Mısır’a önem veriyorum, çünkü bütün Arap dünyası Mısır’a önem verir. O, dünyanın en kalabalık, herşeye rağmen en zengin ve gelişkin birkaç ülkesinden biridir. Ama Necib-Nasır darbesini ellilerde gerçekleştirerek, siyasî bir rol üstlenmişti. Kendi sınırları içinde. “Nereden başladı? Ne yaptı ve nereye vardı?” diye baktığımızda sadece bir “başarısızlık hikâyesi” anlatabiliriz. Ne kendi sınırları içinde ne de Arap dünyasında toplumsal yapı dönüştü, eşikler atlandı; “Arap sosyalizmi” denen şey hiçbir yenilik, ilerleme getirmedi; İsrail’i savaşla terbiye etme projesi tamamen ters tepti ve onur kırıcı sonuçlar yarattı. Nitekim şimdi bu olaylar hiç olmamış gibi yaşıyor hem Mısır, hem de Arap dünyası. Bizzat Mubarak’ın verdiği mesaj bu: “Hayır, arkadaşlar, öyle şeyler hiç olmadı. Zaten olmazdı, hiçbir yere varmazdı. O rüyayı unutarak yaşamaya bakın. Merak etmeyin, ben başınızdayım. Sizleri baba şefkatiyle yöneteceğim.”
Mısır bu rolü oynamaya karar verince gene Arap dünyasına önderlik etti. Çünkü geri kalanlar da “macera” defterini kapamaya karar vermişlerdi, ama bunun nasıl yapılacağına karar vermek için gene Mısır’ın ağabeyliğine ihtiyaçları vardı.
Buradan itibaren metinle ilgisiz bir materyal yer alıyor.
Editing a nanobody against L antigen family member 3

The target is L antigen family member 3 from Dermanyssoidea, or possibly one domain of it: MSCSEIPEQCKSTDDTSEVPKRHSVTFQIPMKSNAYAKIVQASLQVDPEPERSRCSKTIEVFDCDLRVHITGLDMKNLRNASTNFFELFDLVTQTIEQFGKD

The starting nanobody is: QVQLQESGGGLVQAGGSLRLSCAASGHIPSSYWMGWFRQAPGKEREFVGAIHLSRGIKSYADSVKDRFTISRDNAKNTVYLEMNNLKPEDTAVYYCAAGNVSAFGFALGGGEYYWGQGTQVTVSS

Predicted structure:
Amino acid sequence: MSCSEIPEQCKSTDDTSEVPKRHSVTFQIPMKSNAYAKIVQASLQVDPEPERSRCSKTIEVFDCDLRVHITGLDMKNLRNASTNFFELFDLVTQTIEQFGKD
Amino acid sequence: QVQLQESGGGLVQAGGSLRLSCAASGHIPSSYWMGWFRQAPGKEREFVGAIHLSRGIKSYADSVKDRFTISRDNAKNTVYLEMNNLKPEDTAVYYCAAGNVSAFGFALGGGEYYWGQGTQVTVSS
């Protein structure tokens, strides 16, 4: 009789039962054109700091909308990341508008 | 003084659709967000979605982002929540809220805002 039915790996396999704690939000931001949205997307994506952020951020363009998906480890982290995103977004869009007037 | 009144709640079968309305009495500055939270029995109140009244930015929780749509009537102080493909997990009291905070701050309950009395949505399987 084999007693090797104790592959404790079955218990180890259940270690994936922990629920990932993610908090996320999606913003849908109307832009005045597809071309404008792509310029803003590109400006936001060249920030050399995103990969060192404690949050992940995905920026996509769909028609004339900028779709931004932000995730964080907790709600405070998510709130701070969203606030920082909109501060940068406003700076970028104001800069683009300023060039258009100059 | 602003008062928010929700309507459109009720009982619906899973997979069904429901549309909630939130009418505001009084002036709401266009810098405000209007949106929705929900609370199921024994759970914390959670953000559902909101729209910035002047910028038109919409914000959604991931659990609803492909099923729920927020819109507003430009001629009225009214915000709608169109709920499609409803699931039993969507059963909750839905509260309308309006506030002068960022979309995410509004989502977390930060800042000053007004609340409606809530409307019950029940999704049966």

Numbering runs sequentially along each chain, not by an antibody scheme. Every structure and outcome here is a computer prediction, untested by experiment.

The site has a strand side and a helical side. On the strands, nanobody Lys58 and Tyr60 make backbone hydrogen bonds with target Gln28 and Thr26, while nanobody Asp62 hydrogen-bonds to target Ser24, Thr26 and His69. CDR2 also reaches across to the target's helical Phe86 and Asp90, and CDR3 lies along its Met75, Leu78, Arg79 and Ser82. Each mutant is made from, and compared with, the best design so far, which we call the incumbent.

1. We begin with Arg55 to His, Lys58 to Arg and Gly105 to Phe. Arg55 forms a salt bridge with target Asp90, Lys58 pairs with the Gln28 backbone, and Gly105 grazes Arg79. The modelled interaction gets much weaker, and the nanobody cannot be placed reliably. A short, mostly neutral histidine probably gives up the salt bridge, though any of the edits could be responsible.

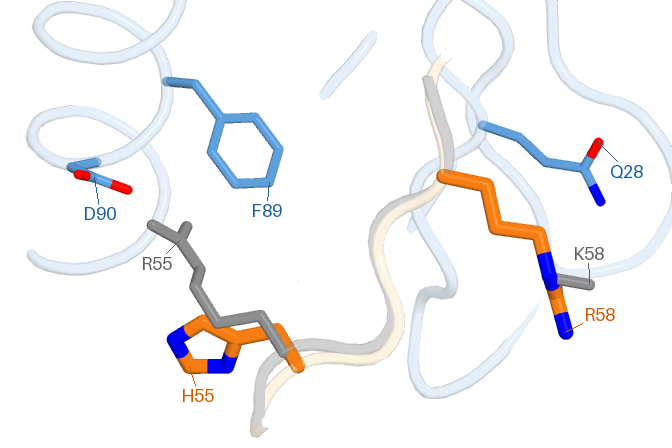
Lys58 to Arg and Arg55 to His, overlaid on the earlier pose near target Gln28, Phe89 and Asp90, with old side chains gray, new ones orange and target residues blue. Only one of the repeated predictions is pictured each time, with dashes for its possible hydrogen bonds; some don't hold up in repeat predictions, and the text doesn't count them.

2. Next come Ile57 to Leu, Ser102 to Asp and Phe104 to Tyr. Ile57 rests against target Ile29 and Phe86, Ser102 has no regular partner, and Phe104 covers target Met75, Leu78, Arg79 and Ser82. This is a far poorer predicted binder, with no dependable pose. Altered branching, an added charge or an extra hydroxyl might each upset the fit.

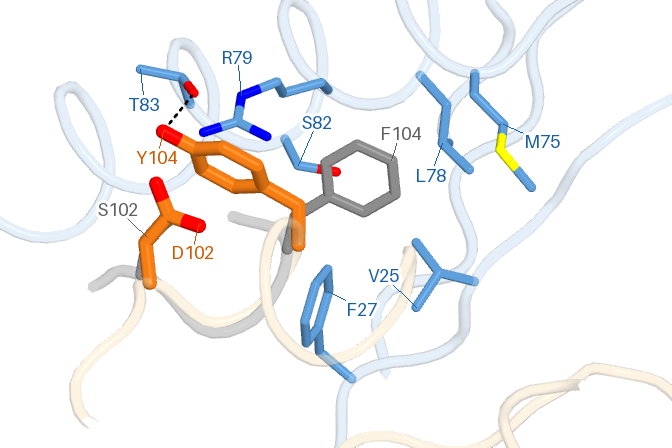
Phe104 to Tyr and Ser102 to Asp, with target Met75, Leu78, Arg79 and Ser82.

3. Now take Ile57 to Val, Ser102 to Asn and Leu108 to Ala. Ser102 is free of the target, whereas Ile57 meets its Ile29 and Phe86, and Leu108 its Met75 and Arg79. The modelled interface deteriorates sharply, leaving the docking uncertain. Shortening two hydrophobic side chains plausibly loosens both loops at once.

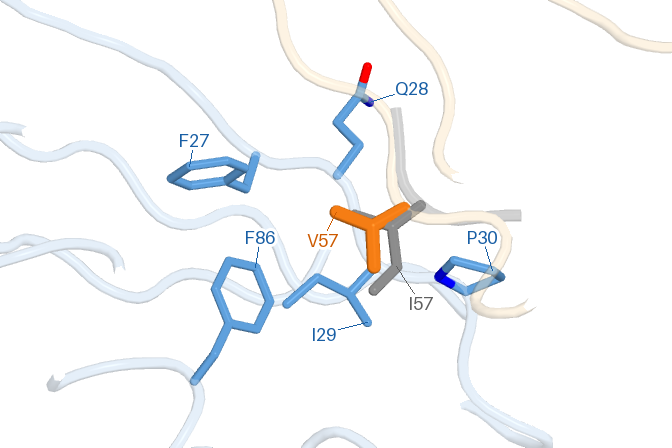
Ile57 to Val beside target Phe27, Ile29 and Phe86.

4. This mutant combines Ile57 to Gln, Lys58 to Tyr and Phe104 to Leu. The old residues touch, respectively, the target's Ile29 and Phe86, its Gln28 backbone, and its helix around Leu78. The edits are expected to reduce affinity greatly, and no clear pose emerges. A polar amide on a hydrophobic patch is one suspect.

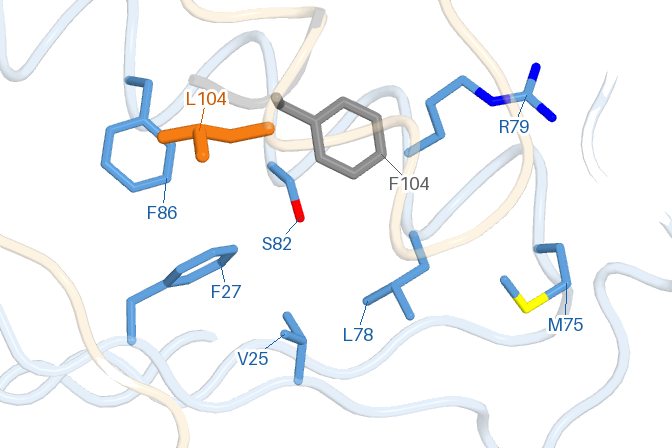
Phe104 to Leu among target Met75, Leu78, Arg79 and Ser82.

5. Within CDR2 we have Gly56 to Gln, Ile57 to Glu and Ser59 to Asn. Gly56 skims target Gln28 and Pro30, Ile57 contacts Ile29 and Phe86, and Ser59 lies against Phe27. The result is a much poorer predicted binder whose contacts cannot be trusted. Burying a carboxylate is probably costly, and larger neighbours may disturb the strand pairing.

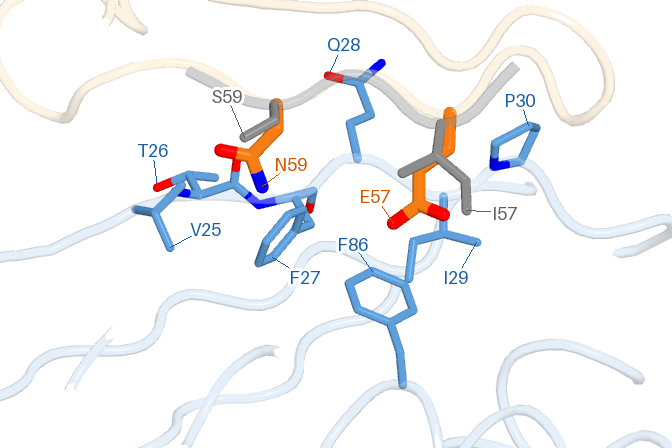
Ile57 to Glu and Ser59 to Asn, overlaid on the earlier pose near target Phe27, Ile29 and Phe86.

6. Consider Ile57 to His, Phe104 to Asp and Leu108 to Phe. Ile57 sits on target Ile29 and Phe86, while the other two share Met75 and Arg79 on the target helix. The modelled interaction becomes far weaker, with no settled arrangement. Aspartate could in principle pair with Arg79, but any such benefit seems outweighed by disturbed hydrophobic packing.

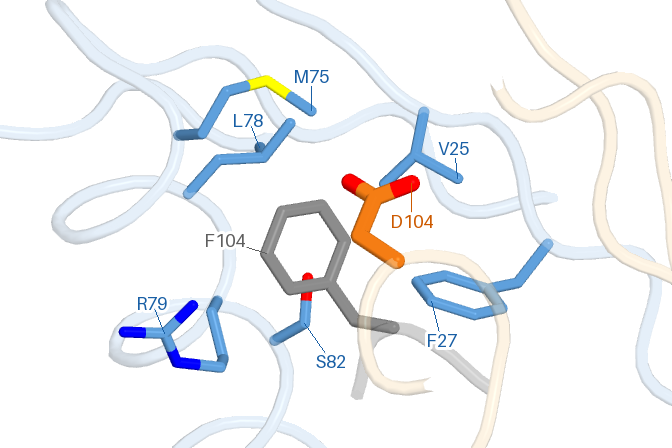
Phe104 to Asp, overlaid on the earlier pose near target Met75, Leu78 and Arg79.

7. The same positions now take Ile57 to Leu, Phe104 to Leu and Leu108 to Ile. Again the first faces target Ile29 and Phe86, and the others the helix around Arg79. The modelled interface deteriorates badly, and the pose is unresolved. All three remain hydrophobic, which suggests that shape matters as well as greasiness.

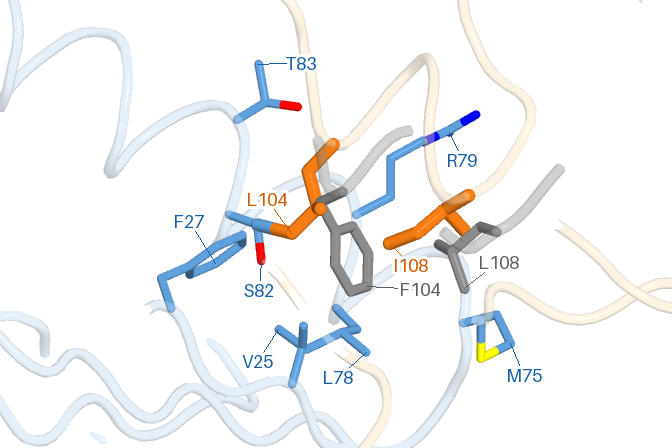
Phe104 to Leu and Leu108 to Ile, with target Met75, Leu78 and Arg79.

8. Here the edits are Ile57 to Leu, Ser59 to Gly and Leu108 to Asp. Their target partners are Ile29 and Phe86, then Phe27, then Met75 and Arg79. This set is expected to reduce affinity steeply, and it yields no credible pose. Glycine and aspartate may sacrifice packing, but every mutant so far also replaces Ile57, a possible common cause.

Gittiğim yığınla “Ortadoğu toplantısı”nda, şaşmaz biçimde, en muhafazakâr tutumu temsil edenler Mısır’dan oluyordu. İslâm dünyası, öyle niyet etti mi, bir şeyleri kutsallaştırma tekniğini iyi bilir. Bu yıllar boyunca kutsallık “statüko”ya tanındı. En önemli iş statükonun korunmasıydı. Bunun yolu da, Arap dünyasında ne tür olumsuzluk olursa olsun, sorumlusunun İsrail olduğunu söylemekti. O zaman, geri kalanların bir şey yapması gerekmiyordu. İşler çok kötüyse, İsrail’in yanında bir de Amerika’yı kabahatli tutmak gerekebilirdi, ama bu öyle sık sık gerekmiyordu.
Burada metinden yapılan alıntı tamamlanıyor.